La luce è in lotta con l’apertura dell’occhio, tende ad accecarlo. Più è forte e più la palpebra si serra. La retina ha un’emulsione simile alla pellicola, un’anima d’argento che si incide. L’otturatore accoglie solo la dose di luce che può sopportare, è una porta stretta tra l’incendio e il buio. E la focale, come l’occhio, esclude molto campo. Differenza tra i due è che l’occhio ha la lubrificante grazia delle lacrime. Non è stata pensata la macchina fotografica che abbia occhi di uccello sulle due metà dell’orizzonte. Così abbiamo un solo frammento di luce e di campo davanti. Sembra così poco la fotografia, però quando di tanta abbondanza di sguardo niente ci è rimasto, lei riporta in salvo un fotogramma e da quello ricostruiamo l’intero luogo e tempo, per gemmazione d’immaginazione, per rifioritura del ricordo. Dall’angolo stretto vediamo ricomporsi il resto del paesaggio, dall’attimo di luce rinasce l’intero giorno, fotografia allora è seme istantaneo. Però il fotografo non è il seminatore, anzi il raccoglitore. Fotografia è seme di per sè, già pronto e sparso.
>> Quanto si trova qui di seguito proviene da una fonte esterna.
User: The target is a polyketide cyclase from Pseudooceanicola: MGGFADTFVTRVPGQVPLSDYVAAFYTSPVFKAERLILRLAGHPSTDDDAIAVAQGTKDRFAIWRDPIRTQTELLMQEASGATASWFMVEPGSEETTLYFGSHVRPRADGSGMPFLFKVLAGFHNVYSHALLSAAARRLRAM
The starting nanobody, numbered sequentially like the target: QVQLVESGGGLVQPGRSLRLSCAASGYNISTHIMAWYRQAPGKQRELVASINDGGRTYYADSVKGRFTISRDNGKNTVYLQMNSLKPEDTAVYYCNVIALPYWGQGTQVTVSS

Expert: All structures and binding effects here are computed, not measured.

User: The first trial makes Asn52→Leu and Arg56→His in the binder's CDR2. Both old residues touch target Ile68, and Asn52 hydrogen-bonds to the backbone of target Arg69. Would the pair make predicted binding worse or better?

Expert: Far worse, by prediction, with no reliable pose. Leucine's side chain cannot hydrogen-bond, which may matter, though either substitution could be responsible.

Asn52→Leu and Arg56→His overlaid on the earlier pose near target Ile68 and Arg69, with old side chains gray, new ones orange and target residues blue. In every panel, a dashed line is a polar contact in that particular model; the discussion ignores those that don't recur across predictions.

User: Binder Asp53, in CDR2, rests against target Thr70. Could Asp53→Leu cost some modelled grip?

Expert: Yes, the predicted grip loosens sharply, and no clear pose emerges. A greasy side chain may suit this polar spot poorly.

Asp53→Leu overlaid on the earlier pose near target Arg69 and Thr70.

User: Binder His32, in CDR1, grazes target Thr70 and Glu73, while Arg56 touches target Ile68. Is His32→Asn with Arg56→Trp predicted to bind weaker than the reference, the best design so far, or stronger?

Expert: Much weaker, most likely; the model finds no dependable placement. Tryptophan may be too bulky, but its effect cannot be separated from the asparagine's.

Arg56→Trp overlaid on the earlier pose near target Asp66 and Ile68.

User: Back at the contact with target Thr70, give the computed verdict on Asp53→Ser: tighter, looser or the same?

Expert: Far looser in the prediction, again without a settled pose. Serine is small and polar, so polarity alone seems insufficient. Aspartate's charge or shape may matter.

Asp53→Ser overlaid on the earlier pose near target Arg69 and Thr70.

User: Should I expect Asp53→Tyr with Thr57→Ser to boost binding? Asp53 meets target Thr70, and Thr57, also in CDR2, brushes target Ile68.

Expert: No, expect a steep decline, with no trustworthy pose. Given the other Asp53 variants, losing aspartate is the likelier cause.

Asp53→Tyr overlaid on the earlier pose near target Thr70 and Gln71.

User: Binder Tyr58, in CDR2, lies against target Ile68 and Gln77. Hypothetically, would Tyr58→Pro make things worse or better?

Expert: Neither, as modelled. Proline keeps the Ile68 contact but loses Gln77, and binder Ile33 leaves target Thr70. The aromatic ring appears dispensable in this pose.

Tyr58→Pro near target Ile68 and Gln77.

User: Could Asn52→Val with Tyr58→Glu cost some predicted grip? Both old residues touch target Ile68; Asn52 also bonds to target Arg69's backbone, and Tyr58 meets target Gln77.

Raffaele La Capria scrisse un libro di prose dal titolo perfetto: “Fiori giapponesi”. Sono fatti di carta, prodigiosi che a versarci sopra qualche goccia d’acqua aprono all’istante corolle scatenate di colori. I fiori di carta giapponesi hanno bisogno di innesco uguale a pioggia. Così i fotogrammi sono un racconto in polvere, avvenimento che passa dritto agli occhi con un colpo, uno scatto. Niente sa ottenere altrettanto: immagina una musica fatta da un solo accordo pizzicato insieme, una battuta sola. Sarebbe una premessa, mentre in fotografia è lo spartito intero. Arte moderna è già scaduta, di servizio, già inghiottita da cinema e televisioni, sì? Macchè, perché noi siamo e restiamo scippatori di istanti, abbiamo per artiglio il battito di ciglia e la durata ci annoia, ci assopisce. Nessuno al mondo finora s’è visto addormentarsi davanti a una fotografia.